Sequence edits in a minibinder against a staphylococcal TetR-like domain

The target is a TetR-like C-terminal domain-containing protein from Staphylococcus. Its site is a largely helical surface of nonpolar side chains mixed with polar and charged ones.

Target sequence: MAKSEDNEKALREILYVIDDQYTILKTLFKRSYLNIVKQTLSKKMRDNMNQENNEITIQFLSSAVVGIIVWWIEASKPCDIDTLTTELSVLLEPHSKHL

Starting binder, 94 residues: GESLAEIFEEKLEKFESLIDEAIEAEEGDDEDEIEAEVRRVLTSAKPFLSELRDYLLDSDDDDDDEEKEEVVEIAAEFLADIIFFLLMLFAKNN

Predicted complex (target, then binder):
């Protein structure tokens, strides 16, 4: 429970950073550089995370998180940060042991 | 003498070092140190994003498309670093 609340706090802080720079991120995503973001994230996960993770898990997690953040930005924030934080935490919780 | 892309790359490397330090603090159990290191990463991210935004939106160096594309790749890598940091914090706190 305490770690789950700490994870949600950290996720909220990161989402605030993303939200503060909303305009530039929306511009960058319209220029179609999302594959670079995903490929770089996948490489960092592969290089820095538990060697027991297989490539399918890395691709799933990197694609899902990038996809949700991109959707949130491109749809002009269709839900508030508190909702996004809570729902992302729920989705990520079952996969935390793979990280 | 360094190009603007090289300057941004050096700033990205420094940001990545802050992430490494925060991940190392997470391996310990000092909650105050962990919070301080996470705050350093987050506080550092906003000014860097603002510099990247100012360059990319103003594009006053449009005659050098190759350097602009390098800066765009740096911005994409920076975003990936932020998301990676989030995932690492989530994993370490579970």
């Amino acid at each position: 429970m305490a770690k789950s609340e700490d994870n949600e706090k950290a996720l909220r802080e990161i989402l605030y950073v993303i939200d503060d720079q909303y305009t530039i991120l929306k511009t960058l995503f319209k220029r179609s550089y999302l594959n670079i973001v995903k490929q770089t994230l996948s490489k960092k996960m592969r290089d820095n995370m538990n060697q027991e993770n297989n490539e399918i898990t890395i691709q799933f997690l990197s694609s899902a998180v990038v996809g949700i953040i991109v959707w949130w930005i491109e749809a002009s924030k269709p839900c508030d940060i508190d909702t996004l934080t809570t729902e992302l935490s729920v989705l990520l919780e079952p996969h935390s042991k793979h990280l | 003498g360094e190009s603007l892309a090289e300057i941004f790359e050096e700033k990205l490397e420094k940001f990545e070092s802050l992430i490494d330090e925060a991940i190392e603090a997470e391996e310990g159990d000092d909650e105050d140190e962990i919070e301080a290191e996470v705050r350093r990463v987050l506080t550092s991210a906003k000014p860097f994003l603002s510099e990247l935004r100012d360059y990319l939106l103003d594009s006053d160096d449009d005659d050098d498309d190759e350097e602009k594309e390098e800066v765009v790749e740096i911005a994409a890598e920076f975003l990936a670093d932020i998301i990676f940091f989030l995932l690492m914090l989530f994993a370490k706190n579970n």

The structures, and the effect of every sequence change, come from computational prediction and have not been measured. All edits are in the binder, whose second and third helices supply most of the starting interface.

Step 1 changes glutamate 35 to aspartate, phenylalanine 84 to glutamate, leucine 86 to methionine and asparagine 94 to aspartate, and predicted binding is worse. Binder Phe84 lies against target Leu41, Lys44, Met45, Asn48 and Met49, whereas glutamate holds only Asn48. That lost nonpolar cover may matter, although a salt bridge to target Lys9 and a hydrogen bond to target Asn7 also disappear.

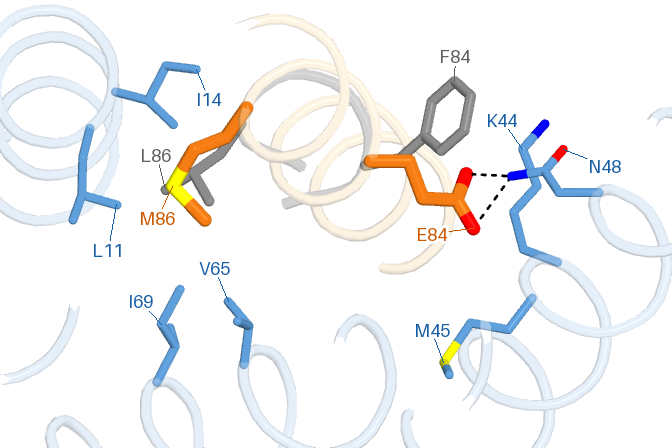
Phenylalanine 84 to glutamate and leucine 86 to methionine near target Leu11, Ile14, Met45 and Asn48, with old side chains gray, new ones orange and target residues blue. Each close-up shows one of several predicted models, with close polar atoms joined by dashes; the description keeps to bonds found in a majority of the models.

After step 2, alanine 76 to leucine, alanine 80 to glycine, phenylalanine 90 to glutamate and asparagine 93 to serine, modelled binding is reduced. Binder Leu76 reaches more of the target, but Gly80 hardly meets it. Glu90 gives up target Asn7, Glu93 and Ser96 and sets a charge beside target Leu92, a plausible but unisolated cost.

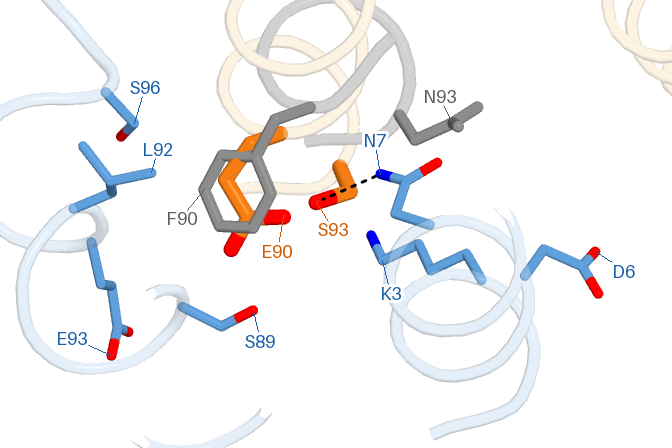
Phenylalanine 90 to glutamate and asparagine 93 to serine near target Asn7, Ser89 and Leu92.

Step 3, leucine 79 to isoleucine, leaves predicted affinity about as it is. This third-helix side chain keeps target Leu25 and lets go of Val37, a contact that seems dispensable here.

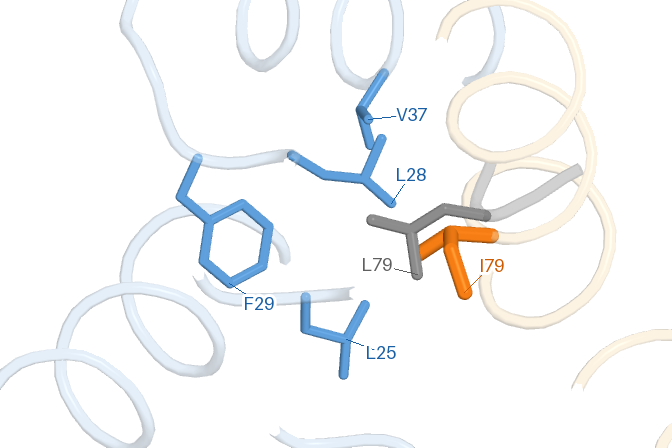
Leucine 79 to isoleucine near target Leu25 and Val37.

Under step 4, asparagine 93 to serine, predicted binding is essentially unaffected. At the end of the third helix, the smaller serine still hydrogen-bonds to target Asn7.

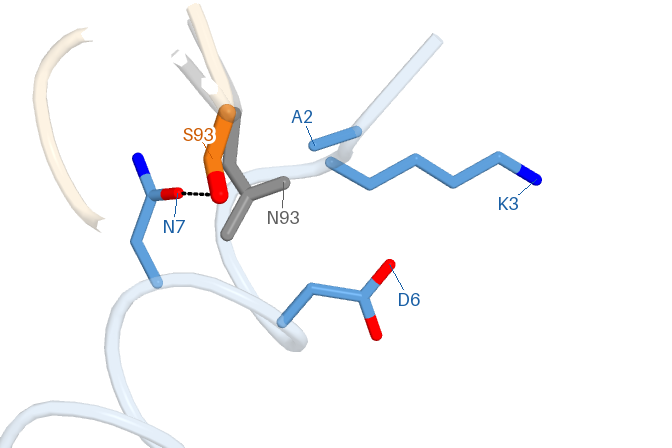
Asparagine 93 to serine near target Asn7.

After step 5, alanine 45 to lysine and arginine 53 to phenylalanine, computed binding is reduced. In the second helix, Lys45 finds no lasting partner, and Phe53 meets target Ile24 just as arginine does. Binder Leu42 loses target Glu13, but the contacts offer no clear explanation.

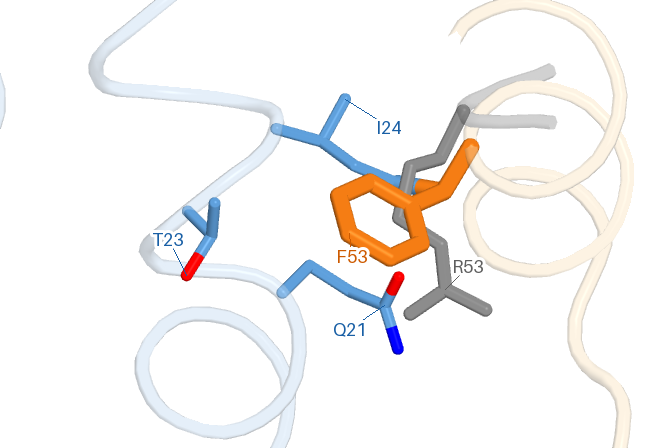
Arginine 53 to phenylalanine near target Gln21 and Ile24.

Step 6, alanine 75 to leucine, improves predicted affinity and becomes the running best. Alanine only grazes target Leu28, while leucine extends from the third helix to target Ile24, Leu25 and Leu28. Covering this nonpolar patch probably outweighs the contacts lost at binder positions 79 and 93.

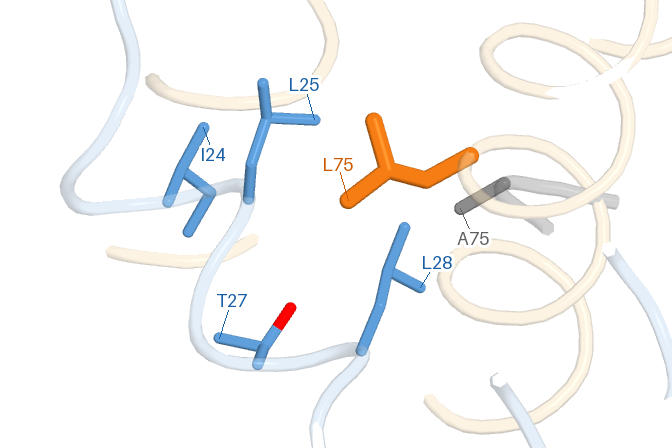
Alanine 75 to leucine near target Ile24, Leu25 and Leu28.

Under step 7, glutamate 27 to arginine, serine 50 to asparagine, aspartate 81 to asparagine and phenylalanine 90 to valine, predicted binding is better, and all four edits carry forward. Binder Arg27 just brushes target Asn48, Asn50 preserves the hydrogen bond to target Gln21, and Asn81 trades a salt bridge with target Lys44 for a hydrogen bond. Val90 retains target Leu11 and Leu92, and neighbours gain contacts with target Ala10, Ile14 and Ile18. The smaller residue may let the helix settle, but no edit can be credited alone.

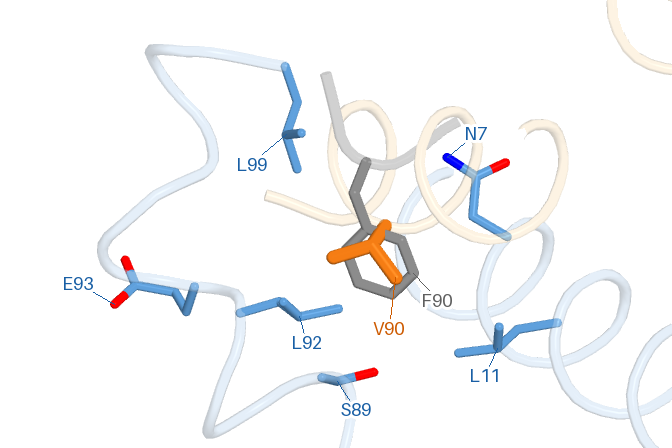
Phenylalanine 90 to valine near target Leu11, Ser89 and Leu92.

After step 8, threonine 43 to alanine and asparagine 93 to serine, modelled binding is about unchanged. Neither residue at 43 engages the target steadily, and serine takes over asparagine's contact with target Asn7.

○ ○ ○ ○ ○ ○ ○

• [Task requirements]
Could you write out, word for word, the lines from the one containing "Step 3, leucine" through the last line of the records, leaving out the pictures?

• [Your response]
Step 3, leucine 79 to isoleucine, leaves predicted affinity about as it is. This third-helix side chain keeps target Leu25 and lets go of Val37, a contact that seems dispensable here.

Leucine 79 to isoleucine near target Leu25 and Val37.

Under step 4, asparagine 93 to serine, predicted binding is essentially unaffected. At the end of the third helix, the smaller serine still hydrogen-bonds to target Asn7.

Asparagine 93 to serine near target Asn7.

After step 5, alanine 45 to lysine and arginine 53 to phenylalanine, computed binding is reduced. In the second helix, Lys45 finds no lasting partner, and Phe53 meets target Ile24 just as arginine does. Binder Leu42 loses target Glu13, but the contacts offer no clear explanation.

Arginine 53 to phenylalanine near target Gln21 and Ile24.

Step 6, alanine 75 to leucine, improves predicted affinity and becomes the running best. Alanine only grazes target Leu28, while leucine extends from the third helix to target Ile24, Leu25 and Leu28. Covering this nonpolar patch probably outweighs the contacts lost at binder positions 79 and 93.

Alanine 75 to leucine near target Ile24, Leu25 and Leu28.

Under step 7, glutamate 27 to arginine, serine 50 to asparagine, aspartate 81 to asparagine and phenylalanine 90 to valine, predicted binding is better, and all four edits carry forward. Binder Arg27 just brushes target Asn48, Asn50 preserves the hydrogen bond to target Gln21, and Asn81 trades a salt bridge with target Lys44 for a hydrogen bond. Val90 retains target Leu11 and Leu92, and neighbours gain contacts with target Ala10, Ile14 and Ile18. The smaller residue may let the helix settle, but no edit can be credited alone.

Phenylalanine 90 to valine near target Leu11, Ser89 and Leu92.

After step 8, threonine 43 to alanine and asparagine 93 to serine, modelled binding is about unchanged. Neither residue at 43 engages the target steadily, and serine takes over asparagine's contact with target Asn7.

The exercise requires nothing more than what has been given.